Mario Napolitano

Personal information
- Born: 10 February 1910 Acquaviva delle Fonti, Italy
- Died: 31 October 1995 (aged 85) Florence, Italy

Chess career
- Country: Italy
- Title: ICCF Grandmaster (1959)
- ICCF rating: 2195 (July 1992)

= Mario Napolitano =

Italian chess player

Mario Nicola Napolitano (10 February 1910, in Acquaviva delle Fonti – 31 October 1995, in Florence) was an Italian chess master.

At the beginning of his career, Napolitano took 5th place in Venice in 1928. Then, he won in Milan in 1934. He had played many times in the Italian championships and local tournaments – before, during and after World War II. In 1935, he took 6th in Florence (6th ITA-ch; Antonio Sacconi won). In 1938, he tied for 4th-6th in Savona (Vincenzo Castaldi won). In 1938, he won in Milan. In 1939, he tied for 3rd-4th in Rome (9th ITA-ch; Mario Monticelli won). In 1942, Napolitano took 11th in Munich (1st European championship). The event was won by Alexander Alekhine. In 1943, he took 2nd, behind Vincenzo Nestler, in Florence (10th ITA-ch).

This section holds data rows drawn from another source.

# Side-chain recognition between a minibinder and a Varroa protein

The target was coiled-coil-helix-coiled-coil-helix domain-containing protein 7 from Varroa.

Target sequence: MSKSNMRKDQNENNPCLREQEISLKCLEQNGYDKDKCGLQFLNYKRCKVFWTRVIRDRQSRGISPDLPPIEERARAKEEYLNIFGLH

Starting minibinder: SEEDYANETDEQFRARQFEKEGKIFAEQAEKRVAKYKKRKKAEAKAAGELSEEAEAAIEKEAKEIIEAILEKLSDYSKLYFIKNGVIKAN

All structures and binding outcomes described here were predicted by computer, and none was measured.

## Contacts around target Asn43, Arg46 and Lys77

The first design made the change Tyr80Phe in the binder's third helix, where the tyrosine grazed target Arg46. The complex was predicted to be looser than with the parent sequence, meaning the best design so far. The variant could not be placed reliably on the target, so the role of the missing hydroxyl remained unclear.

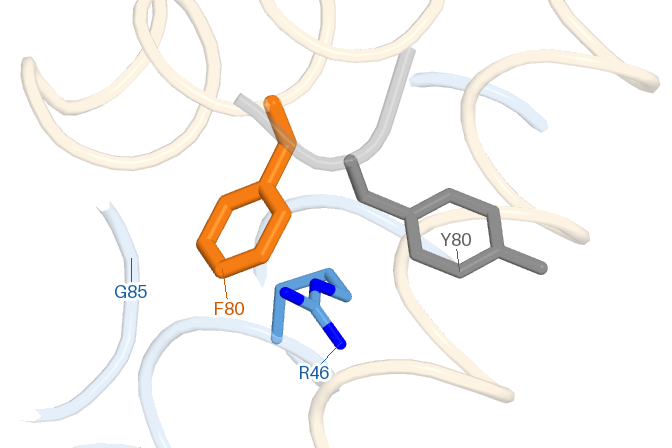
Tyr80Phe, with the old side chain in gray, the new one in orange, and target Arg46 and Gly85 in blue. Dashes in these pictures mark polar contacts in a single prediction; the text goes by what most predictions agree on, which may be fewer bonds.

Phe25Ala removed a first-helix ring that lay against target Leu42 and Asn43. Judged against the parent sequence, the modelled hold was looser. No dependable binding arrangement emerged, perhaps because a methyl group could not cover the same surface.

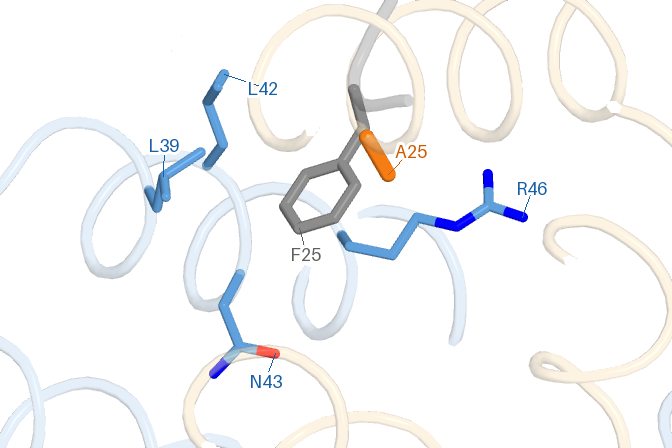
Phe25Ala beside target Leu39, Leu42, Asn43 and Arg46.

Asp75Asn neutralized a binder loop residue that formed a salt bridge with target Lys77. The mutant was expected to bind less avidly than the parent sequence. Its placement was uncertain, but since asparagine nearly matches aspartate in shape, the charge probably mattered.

Napolitano was also a leading correspondence chess player of the 1940s and 1950s. In 1953, Mario Napolitano finished 2nd-3rd with Harald Malmgren, behind Cecil Purdy, in the 1st World Correspondence Chess Championship. He took 7th in the 2nd WCC (1956-1959), and 5th in the 3rd WCC (1959-1962).

Awarded the International Correspondence Chess Grandmaster title.